**TASK STATEMENT:**
Up to and including the line with "Structure prediction before", copy the records below exactly from their first line.

**DATA RECORDS:**
== Segment start ==
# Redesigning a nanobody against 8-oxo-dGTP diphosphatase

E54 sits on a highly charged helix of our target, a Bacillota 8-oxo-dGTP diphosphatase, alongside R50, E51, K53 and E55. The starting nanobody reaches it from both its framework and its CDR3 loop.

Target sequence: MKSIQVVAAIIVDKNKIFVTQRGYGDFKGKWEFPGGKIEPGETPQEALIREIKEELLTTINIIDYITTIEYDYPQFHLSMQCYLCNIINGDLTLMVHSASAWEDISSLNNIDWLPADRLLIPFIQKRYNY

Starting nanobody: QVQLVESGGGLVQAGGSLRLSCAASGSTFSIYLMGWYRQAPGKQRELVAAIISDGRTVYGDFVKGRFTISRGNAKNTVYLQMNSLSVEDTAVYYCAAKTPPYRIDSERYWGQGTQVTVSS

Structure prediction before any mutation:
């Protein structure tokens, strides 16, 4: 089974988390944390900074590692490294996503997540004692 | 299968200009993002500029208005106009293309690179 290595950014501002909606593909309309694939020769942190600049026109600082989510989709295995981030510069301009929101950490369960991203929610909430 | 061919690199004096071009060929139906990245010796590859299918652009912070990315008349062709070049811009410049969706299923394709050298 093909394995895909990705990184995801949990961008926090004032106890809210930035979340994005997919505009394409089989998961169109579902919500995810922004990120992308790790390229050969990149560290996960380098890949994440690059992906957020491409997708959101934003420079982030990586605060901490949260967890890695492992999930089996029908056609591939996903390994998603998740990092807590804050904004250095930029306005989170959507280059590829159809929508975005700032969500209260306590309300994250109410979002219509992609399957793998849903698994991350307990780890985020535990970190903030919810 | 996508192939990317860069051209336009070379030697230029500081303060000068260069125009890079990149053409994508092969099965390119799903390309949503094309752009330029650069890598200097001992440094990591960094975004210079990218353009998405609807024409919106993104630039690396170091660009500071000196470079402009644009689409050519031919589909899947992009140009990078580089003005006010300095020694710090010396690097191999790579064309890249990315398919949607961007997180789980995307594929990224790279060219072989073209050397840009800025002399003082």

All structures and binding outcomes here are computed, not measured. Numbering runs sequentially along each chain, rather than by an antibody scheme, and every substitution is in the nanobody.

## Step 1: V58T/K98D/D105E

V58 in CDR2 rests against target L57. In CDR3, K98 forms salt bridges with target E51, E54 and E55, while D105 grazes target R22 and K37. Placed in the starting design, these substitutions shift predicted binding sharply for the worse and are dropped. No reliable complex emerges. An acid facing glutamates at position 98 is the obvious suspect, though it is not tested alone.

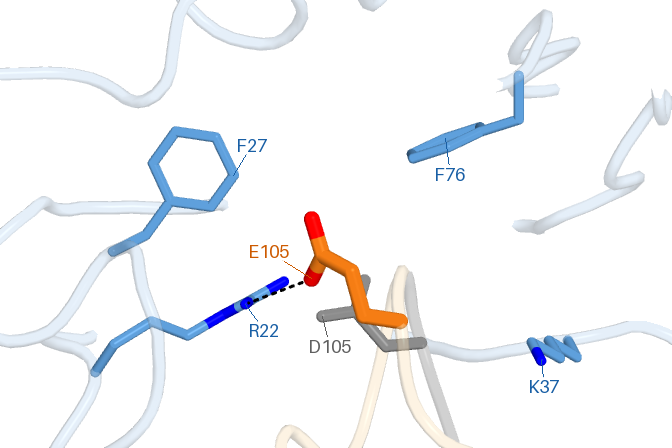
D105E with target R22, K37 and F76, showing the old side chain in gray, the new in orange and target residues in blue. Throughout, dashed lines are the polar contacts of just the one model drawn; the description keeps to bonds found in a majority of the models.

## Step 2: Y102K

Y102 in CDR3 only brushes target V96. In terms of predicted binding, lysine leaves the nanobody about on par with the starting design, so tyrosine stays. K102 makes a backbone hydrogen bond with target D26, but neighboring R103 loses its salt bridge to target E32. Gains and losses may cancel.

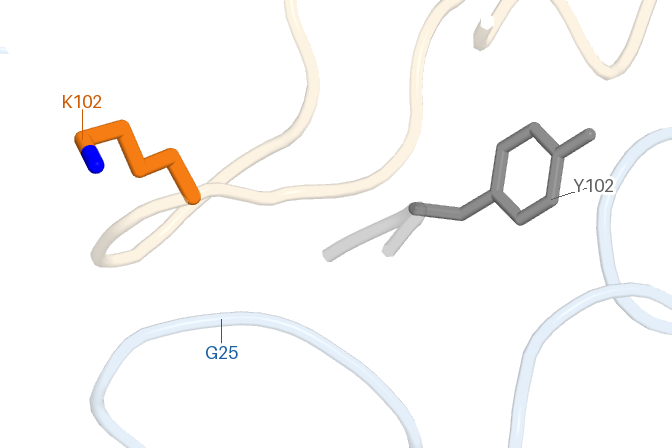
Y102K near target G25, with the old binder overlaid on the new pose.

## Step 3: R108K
== Segment end ==
**SOLUTION FOR THIS TASK:**
# Redesigning a nanobody against 8-oxo-dGTP diphosphatase

E54 sits on a highly charged helix of our target, a Bacillota 8-oxo-dGTP diphosphatase, alongside R50, E51, K53 and E55. The starting nanobody reaches it from both its framework and its CDR3 loop.

Target sequence: MKSIQVVAAIIVDKNKIFVTQRGYGDFKGKWEFPGGKIEPGETPQEALIREIKEELLTTINIIDYITTIEYDYPQFHLSMQCYLCNIINGDLTLMVHSASAWEDISSLNNIDWLPADRLLIPFIQKRYNY

Starting nanobody: QVQLVESGGGLVQAGGSLRLSCAASGSTFSIYLMGWYRQAPGKQRELVAAIISDGRTVYGDFVKGRFTISRGNAKNTVYLQMNSLSVEDTAVYYCAAKTPPYRIDSERYWGQGTQVTVSS

Structure prediction before any mutation:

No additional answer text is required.